ATF6beta is a host cellular target of the Toxoplasma gondii virulence factor ROP18.

The ROP18 kinase has been identified as a key virulence determinant conferring a high mortality phenotype characteristic of type I Toxoplasma gondii strains. This major effector molecule is secreted by the rhoptries into the host cells during invasion; however, the molecular mechanisms by which this kinase exerts its pathogenic action remain poorly understood. In this study, we show that ROP18 targets the host endoplasmic reticulum-bound transcription factor ATF6ß. Disruption of the ROP18 gene severely impairs acute toxoplasmosis by the type I RH strain. Because another virulence factor ROP16 kinase modulates immune responses through its N-terminal portion, we focus on the role of the N terminus of ROP18 in the subversion of host cellular functions. The N-terminal extension of ROP18 contributes to ATF6ß-dependent pathogenicity by interacting with ATF6ß and destabilizing it. The kinase activity of ROP18 is essential for proteasome-dependent degradation of ATF6ß and for parasite virulence. Consistent with a key role for ATF6ß in resistance against this intracellular pathogen, ATF6ß-deficient mice exhibit a high susceptibility to infection by ROP18-deficient parasites. The results reveal that interference with ATF6ß-dependent immune responses is a novel pathogenic mechanism induced by ROP18.

A single polymorphic amino acid on Toxoplasma gondii kinase ROP16 determines the direct and strain-specific activation of Stat3.

Infection by Toxoplasma gondii down-regulates the host innate immune responses, such as proinflammatory cytokine production, in a Stat3-dependent manner. A forward genetic approach recently demonstrated that the type II strain fails to suppress immune responses because of a potential defect in a highly polymorphic parasite-derived kinase, ROP16. We generated ROP16-deficient type I parasites by reverse genetics and found a severe defect in parasite-induced Stat3 activation, culminating in enhanced production of interleukin (IL) 6 and IL-12 p40 in the infected macrophages. Furthermore, overexpression of ROP16 but not ROP18 in mammalian cells resulted in Stat3 phosphorylation and strong activation of Stat3-dependent promoters.
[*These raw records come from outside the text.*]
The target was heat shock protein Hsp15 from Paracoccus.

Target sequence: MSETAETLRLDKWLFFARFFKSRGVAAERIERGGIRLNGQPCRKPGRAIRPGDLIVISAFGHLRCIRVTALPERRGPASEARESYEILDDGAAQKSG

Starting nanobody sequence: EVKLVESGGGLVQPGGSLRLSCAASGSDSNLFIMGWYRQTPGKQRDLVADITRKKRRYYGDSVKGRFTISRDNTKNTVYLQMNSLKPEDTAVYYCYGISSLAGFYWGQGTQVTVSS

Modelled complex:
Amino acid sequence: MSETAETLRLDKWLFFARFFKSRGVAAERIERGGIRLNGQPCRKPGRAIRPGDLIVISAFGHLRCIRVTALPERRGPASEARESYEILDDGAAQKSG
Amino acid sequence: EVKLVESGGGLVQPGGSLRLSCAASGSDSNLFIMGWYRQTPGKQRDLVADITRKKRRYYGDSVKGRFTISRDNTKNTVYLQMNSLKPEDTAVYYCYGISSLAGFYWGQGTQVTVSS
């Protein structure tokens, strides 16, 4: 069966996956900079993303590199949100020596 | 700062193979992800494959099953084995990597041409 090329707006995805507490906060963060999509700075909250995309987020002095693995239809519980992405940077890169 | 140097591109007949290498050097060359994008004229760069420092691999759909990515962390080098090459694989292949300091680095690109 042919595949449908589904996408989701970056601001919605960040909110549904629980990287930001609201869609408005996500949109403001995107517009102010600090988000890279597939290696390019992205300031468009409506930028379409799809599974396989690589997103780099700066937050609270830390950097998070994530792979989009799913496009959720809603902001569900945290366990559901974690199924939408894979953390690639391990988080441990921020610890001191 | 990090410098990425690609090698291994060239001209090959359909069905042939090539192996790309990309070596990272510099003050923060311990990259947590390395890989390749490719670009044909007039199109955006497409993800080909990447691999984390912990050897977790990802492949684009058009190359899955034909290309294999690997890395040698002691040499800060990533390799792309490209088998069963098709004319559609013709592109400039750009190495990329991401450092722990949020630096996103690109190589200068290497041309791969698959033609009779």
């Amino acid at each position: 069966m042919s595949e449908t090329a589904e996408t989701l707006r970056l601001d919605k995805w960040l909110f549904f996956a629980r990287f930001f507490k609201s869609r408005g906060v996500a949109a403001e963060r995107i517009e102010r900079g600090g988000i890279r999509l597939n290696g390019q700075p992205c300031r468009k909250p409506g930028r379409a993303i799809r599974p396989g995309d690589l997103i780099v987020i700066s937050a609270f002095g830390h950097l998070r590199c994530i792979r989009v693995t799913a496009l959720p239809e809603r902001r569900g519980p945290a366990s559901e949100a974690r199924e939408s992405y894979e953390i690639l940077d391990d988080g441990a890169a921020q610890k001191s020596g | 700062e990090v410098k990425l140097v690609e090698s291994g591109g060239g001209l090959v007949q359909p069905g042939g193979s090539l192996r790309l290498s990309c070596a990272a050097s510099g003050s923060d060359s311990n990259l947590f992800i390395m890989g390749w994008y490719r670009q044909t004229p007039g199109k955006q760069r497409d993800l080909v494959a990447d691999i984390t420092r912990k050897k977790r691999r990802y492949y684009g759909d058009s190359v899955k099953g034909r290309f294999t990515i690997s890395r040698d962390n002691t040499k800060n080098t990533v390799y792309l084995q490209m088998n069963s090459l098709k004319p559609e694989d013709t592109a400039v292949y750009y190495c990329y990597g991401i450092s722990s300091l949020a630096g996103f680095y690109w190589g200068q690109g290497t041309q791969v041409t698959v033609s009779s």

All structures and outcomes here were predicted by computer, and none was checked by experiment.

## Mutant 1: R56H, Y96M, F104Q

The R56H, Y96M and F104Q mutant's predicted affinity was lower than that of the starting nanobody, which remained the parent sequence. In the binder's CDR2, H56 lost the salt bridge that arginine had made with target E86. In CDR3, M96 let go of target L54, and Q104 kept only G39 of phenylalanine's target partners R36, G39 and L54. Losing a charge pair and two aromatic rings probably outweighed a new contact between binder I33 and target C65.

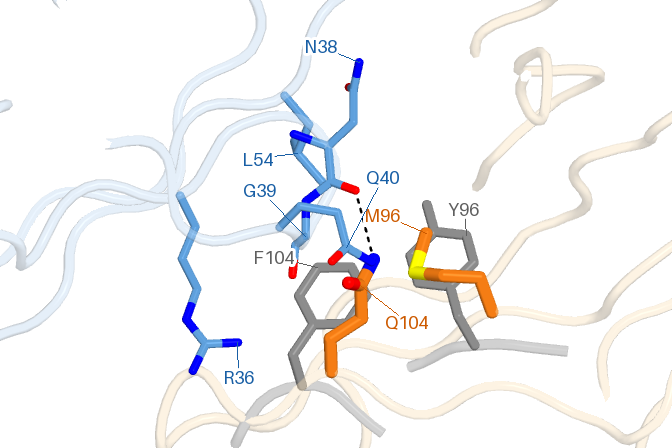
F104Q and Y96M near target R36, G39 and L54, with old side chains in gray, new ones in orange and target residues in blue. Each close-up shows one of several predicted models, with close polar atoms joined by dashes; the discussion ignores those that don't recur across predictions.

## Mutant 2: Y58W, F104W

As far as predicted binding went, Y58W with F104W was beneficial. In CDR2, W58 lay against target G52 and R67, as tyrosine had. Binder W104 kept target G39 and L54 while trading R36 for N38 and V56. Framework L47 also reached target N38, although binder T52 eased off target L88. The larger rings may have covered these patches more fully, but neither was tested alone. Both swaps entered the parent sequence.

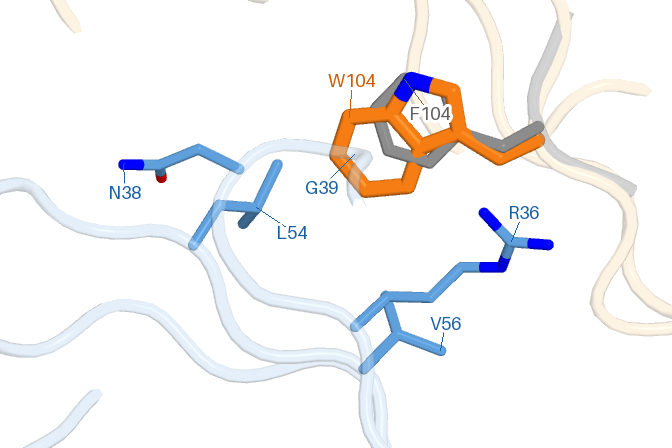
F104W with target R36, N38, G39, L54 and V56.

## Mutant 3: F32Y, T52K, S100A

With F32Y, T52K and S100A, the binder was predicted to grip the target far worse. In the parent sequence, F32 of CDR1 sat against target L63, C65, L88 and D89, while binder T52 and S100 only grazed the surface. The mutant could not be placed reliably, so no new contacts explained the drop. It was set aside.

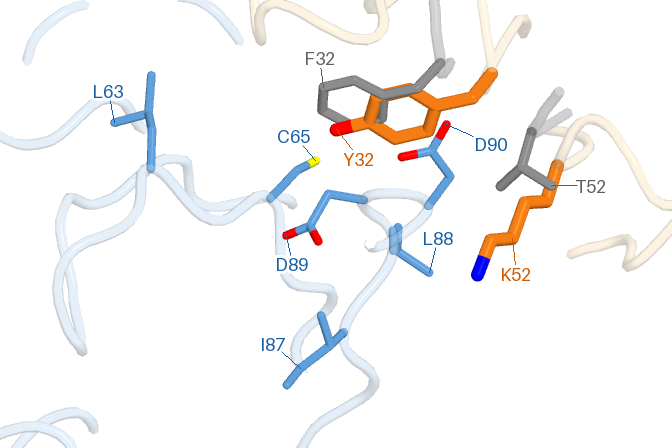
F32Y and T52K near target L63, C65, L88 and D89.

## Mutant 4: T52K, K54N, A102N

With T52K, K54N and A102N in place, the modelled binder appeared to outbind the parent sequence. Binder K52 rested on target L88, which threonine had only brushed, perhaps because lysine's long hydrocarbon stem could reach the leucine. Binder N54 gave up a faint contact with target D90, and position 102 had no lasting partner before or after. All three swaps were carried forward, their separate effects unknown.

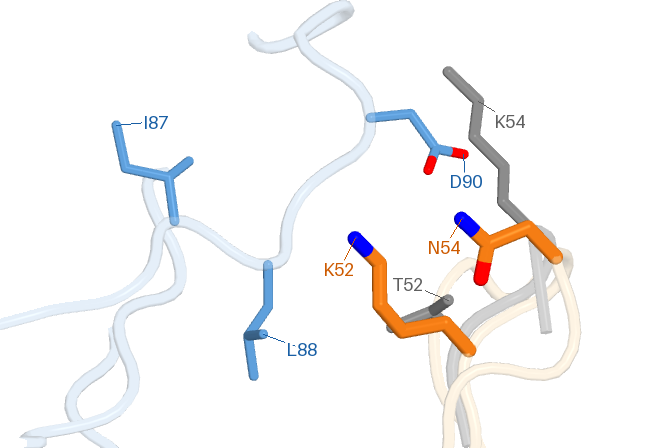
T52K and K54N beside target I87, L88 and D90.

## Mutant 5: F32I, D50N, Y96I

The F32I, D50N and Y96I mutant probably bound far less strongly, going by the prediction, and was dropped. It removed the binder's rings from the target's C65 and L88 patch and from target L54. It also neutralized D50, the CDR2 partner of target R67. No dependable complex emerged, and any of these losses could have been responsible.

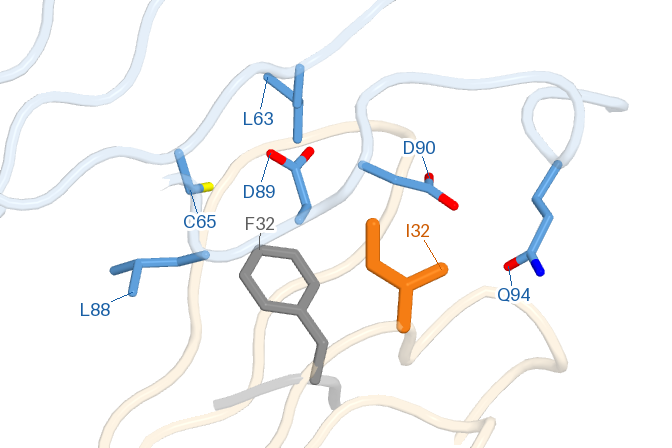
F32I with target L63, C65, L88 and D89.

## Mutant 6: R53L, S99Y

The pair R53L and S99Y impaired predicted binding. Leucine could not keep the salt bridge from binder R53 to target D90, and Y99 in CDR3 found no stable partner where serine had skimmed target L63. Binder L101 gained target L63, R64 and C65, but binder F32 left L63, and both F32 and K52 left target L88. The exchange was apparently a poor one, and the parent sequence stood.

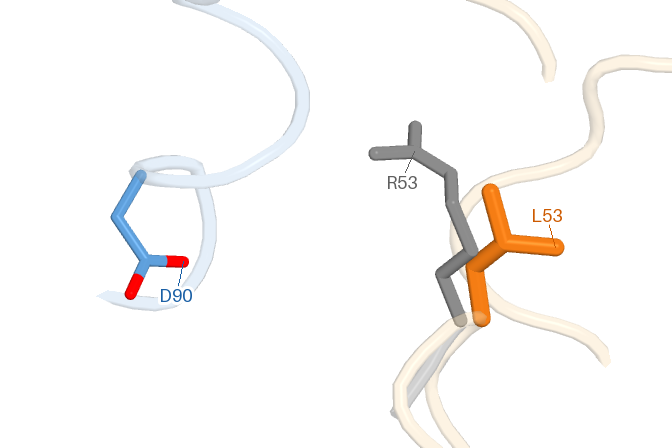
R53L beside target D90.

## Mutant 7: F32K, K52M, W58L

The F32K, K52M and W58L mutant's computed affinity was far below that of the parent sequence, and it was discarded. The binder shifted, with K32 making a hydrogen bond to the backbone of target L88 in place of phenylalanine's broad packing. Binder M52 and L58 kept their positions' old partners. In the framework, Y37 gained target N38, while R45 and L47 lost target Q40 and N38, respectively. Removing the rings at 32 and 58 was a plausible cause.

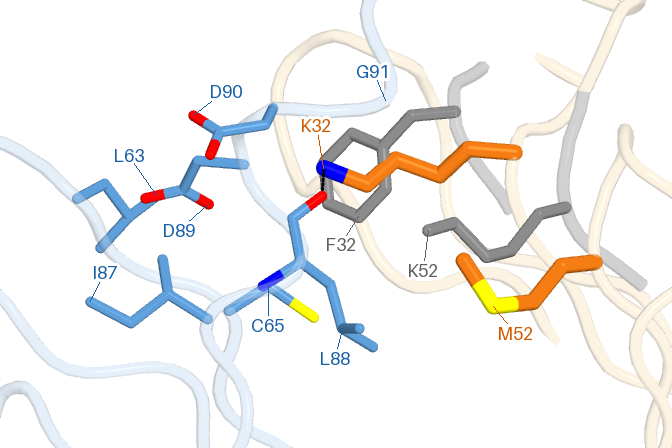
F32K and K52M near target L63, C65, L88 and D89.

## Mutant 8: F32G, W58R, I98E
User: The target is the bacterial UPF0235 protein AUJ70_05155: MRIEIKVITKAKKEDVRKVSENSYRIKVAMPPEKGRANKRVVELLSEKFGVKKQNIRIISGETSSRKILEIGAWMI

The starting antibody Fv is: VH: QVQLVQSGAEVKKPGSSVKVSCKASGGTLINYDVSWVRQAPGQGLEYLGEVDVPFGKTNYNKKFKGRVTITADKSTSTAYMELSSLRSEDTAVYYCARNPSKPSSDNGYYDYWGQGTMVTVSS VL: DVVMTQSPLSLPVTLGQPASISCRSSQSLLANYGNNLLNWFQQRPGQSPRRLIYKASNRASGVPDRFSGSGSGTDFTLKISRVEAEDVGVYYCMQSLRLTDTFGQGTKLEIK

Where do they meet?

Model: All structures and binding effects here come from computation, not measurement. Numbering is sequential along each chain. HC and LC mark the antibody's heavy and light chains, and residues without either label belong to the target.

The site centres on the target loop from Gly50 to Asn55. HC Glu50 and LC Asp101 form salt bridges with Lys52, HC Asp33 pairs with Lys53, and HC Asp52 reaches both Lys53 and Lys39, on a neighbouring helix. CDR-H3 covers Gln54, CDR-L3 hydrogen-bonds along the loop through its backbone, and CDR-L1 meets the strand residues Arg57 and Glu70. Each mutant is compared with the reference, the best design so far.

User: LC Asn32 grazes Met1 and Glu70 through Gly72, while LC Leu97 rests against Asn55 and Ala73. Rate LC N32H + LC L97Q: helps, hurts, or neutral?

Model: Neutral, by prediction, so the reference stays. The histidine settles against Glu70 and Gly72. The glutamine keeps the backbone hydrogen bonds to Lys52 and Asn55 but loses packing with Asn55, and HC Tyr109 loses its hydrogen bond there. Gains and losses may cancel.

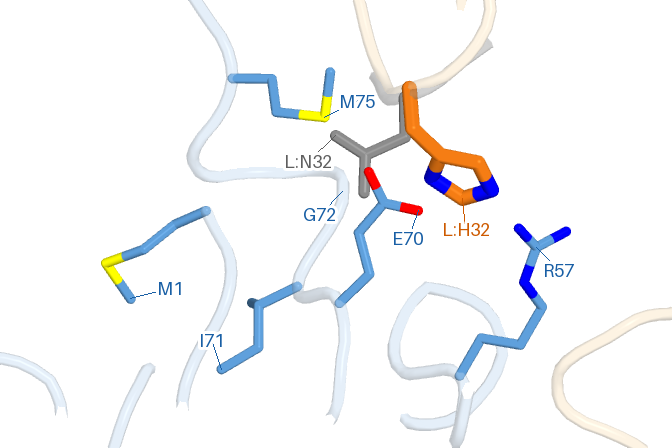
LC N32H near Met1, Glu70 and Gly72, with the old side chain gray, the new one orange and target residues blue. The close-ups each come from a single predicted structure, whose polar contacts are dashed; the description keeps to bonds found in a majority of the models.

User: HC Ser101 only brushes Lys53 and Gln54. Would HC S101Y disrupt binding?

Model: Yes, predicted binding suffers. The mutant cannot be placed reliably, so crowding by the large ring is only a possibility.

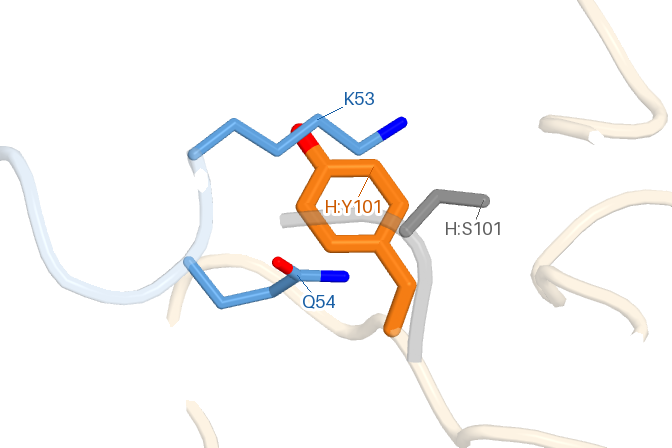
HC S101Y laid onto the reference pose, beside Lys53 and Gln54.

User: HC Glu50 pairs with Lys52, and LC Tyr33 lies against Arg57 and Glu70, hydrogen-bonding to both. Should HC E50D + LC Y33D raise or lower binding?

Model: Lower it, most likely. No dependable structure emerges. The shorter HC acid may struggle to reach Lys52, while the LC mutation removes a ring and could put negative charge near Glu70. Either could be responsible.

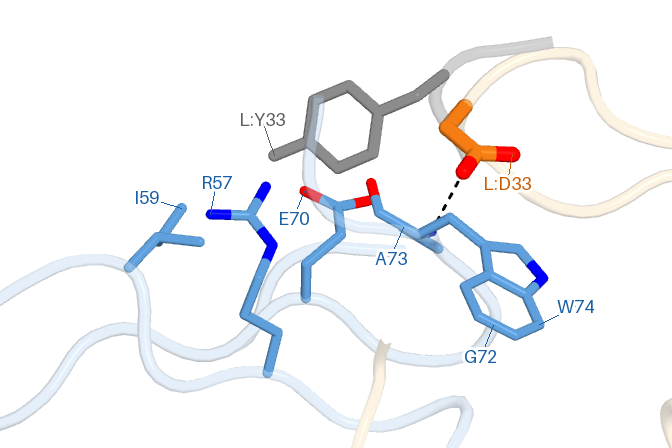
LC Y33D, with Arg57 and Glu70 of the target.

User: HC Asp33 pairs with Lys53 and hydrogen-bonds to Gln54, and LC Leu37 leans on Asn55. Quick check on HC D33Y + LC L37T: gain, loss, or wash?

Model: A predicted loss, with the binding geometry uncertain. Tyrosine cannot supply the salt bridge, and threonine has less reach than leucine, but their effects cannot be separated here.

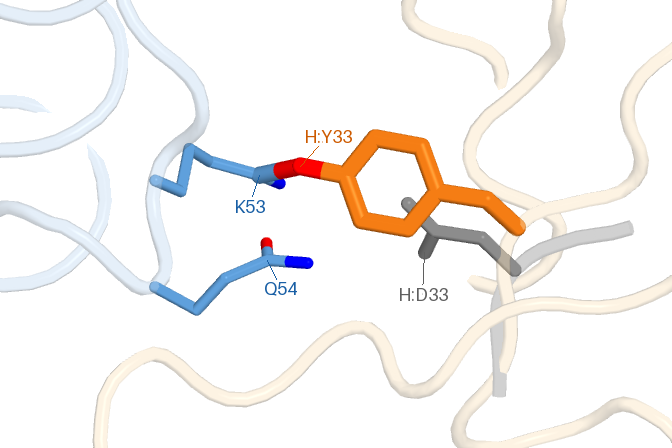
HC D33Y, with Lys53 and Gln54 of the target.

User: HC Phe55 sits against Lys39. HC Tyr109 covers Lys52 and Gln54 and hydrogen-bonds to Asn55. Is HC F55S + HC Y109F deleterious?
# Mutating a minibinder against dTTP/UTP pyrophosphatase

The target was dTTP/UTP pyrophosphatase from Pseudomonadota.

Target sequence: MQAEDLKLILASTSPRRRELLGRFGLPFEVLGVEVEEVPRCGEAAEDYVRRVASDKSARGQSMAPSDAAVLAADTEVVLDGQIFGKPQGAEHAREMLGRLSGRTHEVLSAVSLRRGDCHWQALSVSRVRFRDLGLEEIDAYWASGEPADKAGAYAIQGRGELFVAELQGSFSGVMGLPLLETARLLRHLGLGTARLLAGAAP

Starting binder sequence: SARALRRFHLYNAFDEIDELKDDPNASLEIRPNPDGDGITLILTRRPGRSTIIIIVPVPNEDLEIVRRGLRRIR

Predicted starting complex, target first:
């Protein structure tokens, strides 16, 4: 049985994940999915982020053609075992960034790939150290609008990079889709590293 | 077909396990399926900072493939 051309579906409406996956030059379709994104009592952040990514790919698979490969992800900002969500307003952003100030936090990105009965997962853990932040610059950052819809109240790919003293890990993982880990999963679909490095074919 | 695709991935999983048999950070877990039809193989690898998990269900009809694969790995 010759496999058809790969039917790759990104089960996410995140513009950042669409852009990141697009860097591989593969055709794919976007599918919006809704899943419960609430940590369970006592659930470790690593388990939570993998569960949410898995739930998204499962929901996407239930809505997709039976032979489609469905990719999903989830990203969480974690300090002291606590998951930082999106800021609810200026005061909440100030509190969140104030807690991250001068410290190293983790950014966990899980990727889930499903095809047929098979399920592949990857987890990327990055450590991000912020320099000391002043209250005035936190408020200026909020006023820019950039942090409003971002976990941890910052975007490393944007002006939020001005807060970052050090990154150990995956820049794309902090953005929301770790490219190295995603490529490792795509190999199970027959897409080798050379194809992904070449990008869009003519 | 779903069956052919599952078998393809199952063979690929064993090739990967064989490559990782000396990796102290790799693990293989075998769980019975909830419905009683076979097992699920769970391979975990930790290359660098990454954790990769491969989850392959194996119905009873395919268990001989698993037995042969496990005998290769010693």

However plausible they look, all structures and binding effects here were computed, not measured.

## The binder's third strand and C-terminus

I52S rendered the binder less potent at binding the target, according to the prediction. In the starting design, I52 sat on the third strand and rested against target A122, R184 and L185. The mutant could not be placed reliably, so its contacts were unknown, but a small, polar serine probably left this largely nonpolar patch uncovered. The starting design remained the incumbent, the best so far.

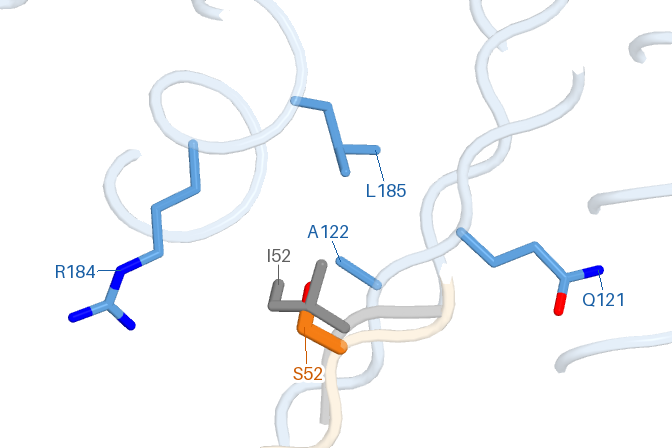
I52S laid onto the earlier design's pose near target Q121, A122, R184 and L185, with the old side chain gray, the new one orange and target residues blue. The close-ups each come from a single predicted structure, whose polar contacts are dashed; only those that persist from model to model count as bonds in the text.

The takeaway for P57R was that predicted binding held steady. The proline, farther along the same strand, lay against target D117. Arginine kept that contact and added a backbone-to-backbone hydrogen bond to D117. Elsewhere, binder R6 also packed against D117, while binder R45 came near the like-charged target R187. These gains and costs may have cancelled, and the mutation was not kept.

In addition, kinase-inactive ROP16 failed to activate Stat3. Comparison of type I and type II ROP16 revealed that a single amino acid substitution in the kinase domain determined the strain difference in terms of Stat3 activation. Moreover, ROP16 bound Stat3 and directly induced phosphorylation of this transcription factor. These results formally establish an essential and direct requirement of ROP16 in parasite-induced Stat3 activation and the significance of a single amino acid replacement in the function of type II ROP16.

Potent antimycobacterial activity of mouse secretory leukocyte protease inhibitor.

Secretory leukocyte protease inhibitor (SLPI) has multiple functions, including inhibition of protease activity, microbial growth, and inflammatory responses. In this study, we demonstrate that mouse SLPI is critically involved in innate host defense against pulmonary mycobacterial infection. During the early phase of respiratory infection with Mycobacterium bovis bacillus Calmette-Guérin, SLPI was produced by bronchial and alveolar epithelial cells, as well as alveolar macrophages, and secreted into the alveolar space. Recombinant mouse SLPI effectively inhibited in vitro growth of bacillus Calmette-Guérin and Mycobacterium tuberculosis through disruption of the mycobacterial cell wall structure. Each of the two whey acidic protein domains in SLPI was sufficient for inhibiting mycobacterial growth. Cationic residues within the whey acidic protein domains of SLPI were essential for disruption of mycobacterial cell walls. Mice lacking SLPI were highly susceptible to pulmonary infection with M. tuberculosis. Thus, mouse SLPI is an essential component of innate host defense against mycobacteria at the respiratory mucosal surface.